Stop it! he thought. No one has won anything yet! She had polished off most of her food, so he ordered another round, a large one that she could squirrel away and live off for the next few days, in case she just decided to hunker down and wait for Reaper to die. It was a good plan, low risk to her and inevitable if he stayed on his current course of rejecting all sustenance. But what if he didn’t? What if he regained his senses and decided to eat the nearly unlimited sponsor gifts that Clemensia could provide him with? Then it would come down to a physical matchup again, and Lucy Gray would be at a real disadvantage unless she was packing more snakes.

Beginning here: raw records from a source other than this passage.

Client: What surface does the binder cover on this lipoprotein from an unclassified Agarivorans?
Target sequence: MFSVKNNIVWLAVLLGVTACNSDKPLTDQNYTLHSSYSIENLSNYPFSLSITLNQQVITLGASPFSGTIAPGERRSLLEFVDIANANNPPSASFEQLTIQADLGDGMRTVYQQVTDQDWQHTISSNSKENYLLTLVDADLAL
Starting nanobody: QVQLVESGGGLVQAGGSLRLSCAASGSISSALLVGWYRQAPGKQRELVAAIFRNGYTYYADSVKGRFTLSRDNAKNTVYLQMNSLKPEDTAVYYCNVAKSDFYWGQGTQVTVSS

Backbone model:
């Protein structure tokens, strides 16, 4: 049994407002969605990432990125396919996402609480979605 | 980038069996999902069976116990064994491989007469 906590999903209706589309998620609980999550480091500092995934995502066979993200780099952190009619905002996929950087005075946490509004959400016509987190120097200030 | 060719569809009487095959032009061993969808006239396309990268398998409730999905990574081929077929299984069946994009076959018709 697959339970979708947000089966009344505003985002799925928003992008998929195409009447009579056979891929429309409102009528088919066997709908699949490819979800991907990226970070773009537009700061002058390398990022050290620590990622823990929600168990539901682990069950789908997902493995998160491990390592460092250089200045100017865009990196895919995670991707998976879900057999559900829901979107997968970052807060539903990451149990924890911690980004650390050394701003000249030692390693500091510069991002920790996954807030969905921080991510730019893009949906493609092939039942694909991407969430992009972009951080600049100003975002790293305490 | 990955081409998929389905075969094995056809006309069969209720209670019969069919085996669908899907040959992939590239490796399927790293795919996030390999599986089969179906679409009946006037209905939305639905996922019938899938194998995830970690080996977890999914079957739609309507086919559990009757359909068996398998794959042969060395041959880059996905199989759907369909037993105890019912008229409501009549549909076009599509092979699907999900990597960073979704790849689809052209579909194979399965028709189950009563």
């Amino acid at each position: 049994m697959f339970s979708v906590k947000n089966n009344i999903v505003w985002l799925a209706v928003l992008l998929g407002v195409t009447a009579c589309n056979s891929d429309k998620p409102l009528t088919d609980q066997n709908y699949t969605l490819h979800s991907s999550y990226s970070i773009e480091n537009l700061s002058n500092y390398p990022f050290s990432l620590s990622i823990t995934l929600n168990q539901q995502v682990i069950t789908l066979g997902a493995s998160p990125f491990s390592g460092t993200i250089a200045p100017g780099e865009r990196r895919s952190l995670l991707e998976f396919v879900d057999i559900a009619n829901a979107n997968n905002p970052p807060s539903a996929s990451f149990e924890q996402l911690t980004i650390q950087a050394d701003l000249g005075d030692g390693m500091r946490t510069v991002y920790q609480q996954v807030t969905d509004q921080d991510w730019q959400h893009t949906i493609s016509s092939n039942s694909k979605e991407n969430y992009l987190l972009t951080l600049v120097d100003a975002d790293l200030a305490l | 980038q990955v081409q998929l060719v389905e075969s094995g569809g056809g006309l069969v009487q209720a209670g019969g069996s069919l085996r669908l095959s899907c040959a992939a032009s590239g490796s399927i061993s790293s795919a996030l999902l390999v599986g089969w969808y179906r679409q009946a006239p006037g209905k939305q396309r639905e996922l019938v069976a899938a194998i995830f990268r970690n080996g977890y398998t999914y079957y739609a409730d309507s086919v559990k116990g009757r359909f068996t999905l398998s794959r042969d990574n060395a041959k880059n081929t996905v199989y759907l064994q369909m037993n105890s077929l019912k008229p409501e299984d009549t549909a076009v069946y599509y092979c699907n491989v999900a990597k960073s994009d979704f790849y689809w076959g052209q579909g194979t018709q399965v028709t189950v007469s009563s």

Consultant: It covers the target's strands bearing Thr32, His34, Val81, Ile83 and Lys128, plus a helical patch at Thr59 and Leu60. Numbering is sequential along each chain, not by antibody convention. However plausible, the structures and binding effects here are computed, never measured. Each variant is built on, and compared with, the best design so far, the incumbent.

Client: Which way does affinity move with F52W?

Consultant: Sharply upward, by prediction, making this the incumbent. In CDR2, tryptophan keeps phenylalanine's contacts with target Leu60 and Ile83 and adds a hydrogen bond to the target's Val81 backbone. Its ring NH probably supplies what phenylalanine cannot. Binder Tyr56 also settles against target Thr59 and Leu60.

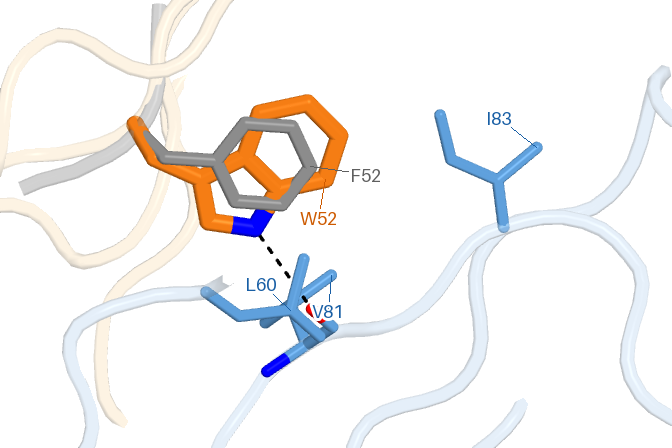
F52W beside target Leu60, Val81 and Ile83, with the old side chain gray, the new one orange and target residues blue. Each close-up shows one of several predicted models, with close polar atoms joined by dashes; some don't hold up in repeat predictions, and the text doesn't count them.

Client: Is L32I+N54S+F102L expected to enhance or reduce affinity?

When the drones had delivered her supplies, Lucy Gray sorted them and stowed them in her pockets. They hadn’t seemed spacious enough to hold all the food and drink along with another snake, but she was awfully clever. He hadn’t even seen her remove the snake that killed Treech.
Festus brought Coriolanus and Clemensia sandwiches at lunch, but they were both too nervous to eat. The rest of the students ate in their seats, not wanting to miss a moment. Coriolanus could hear whispered yet passionate debates over who would win the day. He could never remember people caring in the past.
The beating sun began to dry out the arena, soaking up the shallow puddles and leaving only a few deep enough to drink from. Lucy Gray rested on a bit of rubble, her skirt spread out to catch the rays. The lull brought out Lucky, who gave a detailed weather forecast, including a heat advisory and tips to avoid related cramps, exhaustion, and stroke. The line at the lemonade stand outside the arena stretched long, and people hid under umbrellas or crammed into precious bits of shade. Even the dependable coolness of Heavensbee Hall failed, so students stripped off their jackets and fanned themselves with notebooks. By midafternoon, the school had made fruit punch available, which gave a festive feel to the event.